Work instruction: Look through the data below for the line with "The target is a bacterial" and the line with "Is there any", then output those two and all lines in between, exactly as written.

[Records contained in a dataset]
* * *

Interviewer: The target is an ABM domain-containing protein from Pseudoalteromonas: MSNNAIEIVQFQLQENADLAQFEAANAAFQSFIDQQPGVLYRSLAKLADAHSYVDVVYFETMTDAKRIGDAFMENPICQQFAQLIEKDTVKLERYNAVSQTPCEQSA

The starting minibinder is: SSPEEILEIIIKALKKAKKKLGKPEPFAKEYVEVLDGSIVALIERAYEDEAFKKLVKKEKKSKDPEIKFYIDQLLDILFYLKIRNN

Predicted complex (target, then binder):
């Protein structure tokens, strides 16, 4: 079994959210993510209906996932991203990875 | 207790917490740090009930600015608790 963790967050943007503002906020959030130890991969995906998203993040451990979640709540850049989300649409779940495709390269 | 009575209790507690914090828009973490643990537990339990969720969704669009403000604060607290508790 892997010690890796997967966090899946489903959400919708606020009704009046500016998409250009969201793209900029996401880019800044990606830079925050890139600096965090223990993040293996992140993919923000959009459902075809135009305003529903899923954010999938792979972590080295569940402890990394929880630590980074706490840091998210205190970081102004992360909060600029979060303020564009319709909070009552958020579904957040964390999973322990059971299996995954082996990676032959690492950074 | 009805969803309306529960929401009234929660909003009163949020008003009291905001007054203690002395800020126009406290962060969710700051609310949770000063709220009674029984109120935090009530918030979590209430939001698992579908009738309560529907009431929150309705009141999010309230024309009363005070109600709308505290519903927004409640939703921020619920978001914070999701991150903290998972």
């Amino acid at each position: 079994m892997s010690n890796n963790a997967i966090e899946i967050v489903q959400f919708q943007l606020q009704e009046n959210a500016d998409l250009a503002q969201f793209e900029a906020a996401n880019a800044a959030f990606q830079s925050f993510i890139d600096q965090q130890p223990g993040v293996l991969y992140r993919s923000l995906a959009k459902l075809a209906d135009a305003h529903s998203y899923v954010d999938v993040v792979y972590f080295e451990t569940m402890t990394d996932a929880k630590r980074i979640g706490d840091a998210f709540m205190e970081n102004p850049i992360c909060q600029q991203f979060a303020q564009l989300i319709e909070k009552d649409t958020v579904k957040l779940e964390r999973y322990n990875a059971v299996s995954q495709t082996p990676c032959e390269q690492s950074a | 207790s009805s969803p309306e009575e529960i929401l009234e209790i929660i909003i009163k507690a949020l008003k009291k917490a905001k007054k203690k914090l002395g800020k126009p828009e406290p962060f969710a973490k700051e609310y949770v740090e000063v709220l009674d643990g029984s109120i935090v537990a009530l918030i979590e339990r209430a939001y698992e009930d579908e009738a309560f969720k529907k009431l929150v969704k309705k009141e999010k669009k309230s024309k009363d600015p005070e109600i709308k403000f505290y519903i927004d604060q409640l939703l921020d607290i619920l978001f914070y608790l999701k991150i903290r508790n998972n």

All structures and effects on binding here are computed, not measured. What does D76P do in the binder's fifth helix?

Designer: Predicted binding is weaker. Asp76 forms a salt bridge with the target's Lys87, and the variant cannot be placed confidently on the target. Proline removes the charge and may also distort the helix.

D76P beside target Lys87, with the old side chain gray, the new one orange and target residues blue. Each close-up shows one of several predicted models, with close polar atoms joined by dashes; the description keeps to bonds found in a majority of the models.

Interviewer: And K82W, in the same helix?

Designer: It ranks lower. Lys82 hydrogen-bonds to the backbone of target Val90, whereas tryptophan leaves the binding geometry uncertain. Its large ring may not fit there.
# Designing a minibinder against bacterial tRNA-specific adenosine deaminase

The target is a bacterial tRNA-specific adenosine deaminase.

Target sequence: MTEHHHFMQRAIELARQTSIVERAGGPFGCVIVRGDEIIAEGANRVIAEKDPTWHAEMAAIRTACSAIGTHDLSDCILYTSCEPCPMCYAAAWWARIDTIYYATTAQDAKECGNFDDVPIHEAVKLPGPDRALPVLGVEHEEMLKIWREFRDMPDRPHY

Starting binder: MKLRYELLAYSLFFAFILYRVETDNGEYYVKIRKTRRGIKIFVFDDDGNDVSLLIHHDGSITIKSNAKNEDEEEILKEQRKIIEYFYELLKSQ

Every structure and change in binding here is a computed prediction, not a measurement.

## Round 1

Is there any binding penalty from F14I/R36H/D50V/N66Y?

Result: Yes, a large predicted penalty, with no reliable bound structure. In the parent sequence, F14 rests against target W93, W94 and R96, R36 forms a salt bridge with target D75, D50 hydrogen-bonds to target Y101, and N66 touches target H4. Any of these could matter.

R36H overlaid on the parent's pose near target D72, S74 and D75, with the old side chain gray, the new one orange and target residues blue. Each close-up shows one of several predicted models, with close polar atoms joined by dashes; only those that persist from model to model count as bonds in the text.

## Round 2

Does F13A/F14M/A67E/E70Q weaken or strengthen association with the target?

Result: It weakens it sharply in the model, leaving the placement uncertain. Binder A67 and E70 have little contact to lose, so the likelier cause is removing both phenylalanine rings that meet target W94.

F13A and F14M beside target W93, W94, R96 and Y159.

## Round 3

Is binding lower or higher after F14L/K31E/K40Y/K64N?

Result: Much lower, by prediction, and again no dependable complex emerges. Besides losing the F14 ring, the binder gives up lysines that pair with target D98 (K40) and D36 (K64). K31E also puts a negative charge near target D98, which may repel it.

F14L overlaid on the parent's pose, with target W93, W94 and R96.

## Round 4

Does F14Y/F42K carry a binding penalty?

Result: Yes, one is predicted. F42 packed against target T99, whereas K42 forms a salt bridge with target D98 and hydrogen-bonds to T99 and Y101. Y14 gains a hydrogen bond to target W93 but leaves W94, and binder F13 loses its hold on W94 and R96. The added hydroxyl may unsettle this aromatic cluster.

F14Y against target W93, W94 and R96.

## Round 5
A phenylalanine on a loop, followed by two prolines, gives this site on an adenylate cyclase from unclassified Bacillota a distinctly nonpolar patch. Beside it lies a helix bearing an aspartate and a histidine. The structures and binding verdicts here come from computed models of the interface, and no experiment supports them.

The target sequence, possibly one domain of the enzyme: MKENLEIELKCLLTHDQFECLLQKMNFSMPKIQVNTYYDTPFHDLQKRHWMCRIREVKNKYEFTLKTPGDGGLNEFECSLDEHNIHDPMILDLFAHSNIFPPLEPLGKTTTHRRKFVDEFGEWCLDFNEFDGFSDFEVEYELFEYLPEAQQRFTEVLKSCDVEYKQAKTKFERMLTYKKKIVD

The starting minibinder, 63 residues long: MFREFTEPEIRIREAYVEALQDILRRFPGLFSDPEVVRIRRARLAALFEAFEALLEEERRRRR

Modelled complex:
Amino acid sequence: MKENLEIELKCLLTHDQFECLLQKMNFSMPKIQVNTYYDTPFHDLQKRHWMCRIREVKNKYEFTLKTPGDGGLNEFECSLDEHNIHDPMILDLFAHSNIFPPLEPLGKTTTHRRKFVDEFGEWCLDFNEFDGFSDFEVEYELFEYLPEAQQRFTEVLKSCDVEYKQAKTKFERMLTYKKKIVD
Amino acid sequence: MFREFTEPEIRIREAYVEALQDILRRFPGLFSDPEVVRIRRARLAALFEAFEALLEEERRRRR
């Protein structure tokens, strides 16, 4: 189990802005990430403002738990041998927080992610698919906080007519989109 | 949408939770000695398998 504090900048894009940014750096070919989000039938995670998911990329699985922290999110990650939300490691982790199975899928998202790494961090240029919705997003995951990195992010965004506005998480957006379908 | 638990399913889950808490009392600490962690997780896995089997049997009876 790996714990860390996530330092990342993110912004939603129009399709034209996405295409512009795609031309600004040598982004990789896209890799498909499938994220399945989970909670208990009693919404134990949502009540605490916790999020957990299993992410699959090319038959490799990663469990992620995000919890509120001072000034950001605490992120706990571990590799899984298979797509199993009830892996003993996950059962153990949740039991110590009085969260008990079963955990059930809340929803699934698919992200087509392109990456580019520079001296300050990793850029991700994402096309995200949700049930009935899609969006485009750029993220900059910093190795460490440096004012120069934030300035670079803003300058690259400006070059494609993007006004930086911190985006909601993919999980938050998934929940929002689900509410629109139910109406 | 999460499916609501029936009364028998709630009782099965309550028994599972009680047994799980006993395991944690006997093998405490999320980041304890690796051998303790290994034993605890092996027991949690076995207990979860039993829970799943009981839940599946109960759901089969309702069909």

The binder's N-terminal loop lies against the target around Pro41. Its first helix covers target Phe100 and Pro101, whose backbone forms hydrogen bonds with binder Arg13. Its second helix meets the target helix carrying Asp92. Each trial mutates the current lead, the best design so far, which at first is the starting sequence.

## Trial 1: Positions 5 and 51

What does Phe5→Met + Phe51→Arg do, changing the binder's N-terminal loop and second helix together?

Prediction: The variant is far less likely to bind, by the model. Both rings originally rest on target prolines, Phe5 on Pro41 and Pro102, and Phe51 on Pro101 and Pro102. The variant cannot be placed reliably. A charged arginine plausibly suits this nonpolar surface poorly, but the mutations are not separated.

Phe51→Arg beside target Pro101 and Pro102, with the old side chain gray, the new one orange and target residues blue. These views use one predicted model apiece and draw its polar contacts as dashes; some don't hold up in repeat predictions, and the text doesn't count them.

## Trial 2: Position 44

* * *

The answer:
The target is a bacterial tRNA-specific adenosine deaminase.

Target sequence: MTEHHHFMQRAIELARQTSIVERAGGPFGCVIVRGDEIIAEGANRVIAEKDPTWHAEMAAIRTACSAIGTHDLSDCILYTSCEPCPMCYAAAWWARIDTIYYATTAQDAKECGNFDDVPIHEAVKLPGPDRALPVLGVEHEEMLKIWREFRDMPDRPHY

Starting binder: MKLRYELLAYSLFFAFILYRVETDNGEYYVKIRKTRRGIKIFVFDDDGNDVSLLIHHDGSITIKSNAKNEDEEEILKEQRKIIEYFYELLKSQ

Every structure and change in binding here is a computed prediction, not a measurement.

## Round 1

Is there any binding penalty from F14I/R36H/D50V/N66Y?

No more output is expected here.